▶ **Extracted records**
%%
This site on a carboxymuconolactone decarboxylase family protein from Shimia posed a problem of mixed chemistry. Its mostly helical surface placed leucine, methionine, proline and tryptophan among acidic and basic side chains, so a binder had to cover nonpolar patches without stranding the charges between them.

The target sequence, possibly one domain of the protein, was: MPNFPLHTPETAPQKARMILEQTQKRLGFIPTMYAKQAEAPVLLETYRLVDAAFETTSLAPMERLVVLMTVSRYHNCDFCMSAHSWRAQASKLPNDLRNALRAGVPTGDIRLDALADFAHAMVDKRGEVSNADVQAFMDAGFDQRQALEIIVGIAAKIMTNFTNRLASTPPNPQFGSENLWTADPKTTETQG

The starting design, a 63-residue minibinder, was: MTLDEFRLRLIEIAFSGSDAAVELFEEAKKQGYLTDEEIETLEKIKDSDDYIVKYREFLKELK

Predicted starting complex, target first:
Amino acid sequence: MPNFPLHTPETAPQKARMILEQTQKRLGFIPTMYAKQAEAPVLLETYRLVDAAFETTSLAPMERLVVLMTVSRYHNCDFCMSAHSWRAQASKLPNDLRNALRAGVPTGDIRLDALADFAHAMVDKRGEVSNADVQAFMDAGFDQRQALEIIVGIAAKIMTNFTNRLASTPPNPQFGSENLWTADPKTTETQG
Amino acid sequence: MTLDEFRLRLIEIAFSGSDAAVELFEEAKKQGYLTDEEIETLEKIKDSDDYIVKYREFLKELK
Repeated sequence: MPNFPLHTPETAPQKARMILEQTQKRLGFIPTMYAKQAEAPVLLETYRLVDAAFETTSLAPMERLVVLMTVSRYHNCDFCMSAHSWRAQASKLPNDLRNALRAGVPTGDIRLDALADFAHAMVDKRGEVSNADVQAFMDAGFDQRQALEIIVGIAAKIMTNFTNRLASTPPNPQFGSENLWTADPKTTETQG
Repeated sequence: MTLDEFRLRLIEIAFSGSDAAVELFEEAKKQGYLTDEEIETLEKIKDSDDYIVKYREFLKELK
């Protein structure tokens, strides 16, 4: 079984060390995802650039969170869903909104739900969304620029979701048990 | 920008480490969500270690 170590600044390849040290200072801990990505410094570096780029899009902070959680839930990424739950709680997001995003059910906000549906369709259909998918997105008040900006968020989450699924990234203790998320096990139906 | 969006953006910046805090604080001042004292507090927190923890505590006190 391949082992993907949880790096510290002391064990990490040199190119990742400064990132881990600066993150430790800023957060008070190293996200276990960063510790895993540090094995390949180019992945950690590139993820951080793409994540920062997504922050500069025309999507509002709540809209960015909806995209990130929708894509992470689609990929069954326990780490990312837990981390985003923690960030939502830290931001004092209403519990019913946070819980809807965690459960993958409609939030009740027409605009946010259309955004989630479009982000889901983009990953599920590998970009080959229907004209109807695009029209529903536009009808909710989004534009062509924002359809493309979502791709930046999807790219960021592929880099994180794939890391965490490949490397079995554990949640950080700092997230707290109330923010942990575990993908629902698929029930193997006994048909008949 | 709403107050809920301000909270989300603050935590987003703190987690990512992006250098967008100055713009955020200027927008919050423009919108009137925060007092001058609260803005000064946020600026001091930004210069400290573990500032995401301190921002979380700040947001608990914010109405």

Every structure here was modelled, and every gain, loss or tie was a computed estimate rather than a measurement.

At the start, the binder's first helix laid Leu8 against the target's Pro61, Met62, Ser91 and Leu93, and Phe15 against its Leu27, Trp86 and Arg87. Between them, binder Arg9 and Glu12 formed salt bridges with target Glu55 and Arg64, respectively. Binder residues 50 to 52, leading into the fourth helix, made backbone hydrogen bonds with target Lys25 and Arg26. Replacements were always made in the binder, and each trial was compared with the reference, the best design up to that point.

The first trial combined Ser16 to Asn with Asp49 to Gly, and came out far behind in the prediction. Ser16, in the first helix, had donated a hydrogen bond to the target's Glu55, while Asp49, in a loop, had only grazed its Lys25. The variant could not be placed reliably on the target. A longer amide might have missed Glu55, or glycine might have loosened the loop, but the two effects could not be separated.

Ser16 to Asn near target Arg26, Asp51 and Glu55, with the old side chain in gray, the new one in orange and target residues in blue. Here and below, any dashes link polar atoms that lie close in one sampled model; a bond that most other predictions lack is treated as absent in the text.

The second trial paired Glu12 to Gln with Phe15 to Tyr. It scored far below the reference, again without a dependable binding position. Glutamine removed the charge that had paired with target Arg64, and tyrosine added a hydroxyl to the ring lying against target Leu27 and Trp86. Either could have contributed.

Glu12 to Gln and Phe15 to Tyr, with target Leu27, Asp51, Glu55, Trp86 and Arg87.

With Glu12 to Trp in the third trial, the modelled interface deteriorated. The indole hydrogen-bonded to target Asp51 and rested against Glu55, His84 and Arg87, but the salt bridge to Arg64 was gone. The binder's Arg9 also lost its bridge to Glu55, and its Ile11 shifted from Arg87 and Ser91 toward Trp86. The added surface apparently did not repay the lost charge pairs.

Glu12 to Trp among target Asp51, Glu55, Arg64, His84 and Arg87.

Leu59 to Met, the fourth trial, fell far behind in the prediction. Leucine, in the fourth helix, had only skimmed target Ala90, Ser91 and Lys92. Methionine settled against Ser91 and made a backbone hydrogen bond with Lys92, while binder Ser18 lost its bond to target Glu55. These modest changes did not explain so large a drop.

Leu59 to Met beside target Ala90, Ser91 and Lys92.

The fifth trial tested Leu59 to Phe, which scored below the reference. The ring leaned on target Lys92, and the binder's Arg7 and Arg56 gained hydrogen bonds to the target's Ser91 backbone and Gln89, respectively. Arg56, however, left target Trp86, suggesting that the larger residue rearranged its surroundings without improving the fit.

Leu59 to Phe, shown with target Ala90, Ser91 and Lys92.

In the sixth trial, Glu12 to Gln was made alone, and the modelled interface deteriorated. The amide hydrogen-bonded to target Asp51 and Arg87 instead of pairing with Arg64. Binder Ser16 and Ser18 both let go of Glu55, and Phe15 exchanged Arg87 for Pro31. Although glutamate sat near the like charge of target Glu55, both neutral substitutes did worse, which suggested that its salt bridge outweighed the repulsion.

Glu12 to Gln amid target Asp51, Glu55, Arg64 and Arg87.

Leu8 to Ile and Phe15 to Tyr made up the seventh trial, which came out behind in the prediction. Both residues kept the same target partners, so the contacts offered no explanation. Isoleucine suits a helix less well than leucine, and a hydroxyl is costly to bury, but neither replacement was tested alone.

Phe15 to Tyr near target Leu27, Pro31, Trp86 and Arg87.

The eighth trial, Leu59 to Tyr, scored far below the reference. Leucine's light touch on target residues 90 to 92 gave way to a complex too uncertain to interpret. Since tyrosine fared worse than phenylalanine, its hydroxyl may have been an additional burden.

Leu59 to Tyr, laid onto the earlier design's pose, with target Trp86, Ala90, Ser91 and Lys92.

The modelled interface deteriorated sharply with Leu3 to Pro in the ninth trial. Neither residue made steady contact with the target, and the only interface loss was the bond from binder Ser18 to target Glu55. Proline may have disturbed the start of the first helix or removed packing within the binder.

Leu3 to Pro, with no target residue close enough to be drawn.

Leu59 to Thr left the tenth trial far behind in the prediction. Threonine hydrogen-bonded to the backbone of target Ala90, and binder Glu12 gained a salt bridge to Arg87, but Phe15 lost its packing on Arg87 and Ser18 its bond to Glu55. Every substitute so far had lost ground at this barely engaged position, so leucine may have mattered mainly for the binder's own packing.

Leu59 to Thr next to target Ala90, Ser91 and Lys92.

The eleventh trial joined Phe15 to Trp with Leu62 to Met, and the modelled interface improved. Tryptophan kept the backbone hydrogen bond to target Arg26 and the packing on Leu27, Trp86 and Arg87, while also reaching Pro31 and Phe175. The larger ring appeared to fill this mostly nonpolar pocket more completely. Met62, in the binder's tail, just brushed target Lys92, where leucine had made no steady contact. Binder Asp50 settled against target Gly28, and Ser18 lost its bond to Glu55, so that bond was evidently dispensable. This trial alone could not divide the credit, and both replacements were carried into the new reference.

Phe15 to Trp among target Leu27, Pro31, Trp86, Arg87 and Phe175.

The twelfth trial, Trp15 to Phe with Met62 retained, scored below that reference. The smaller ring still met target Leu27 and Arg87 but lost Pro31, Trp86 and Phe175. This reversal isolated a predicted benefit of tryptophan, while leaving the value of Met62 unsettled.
%%
▶ **Problem requirements**
Please reproduce the lines from the line with "Ser16 to Asn near" to the line with "Leu59 to Phe, shown", both ends included, exactly as they appear above.

▶ **Exercise response**
Ser16 to Asn near target Arg26, Asp51 and Glu55, with the old side chain in gray, the new one in orange and target residues in blue. Here and below, any dashes link polar atoms that lie close in one sampled model; a bond that most other predictions lack is treated as absent in the text.

The second trial paired Glu12 to Gln with Phe15 to Tyr. It scored far below the reference, again without a dependable binding position. Glutamine removed the charge that had paired with target Arg64, and tyrosine added a hydroxyl to the ring lying against target Leu27 and Trp86. Either could have contributed.

Glu12 to Gln and Phe15 to Tyr, with target Leu27, Asp51, Glu55, Trp86 and Arg87.

With Glu12 to Trp in the third trial, the modelled interface deteriorated. The indole hydrogen-bonded to target Asp51 and rested against Glu55, His84 and Arg87, but the salt bridge to Arg64 was gone. The binder's Arg9 also lost its bridge to Glu55, and its Ile11 shifted from Arg87 and Ser91 toward Trp86. The added surface apparently did not repay the lost charge pairs.

Glu12 to Trp among target Asp51, Glu55, Arg64, His84 and Arg87.

Leu59 to Met, the fourth trial, fell far behind in the prediction. Leucine, in the fourth helix, had only skimmed target Ala90, Ser91 and Lys92. Methionine settled against Ser91 and made a backbone hydrogen bond with Lys92, while binder Ser18 lost its bond to target Glu55. These modest changes did not explain so large a drop.

Leu59 to Met beside target Ala90, Ser91 and Lys92.

The fifth trial tested Leu59 to Phe, which scored below the reference. The ring leaned on target Lys92, and the binder's Arg7 and Arg56 gained hydrogen bonds to the target's Ser91 backbone and Gln89, respectively. Arg56, however, left target Trp86, suggesting that the larger residue rearranged its surroundings without improving the fit.

Leu59 to Phe, shown with target Ala90, Ser91 and Lys92.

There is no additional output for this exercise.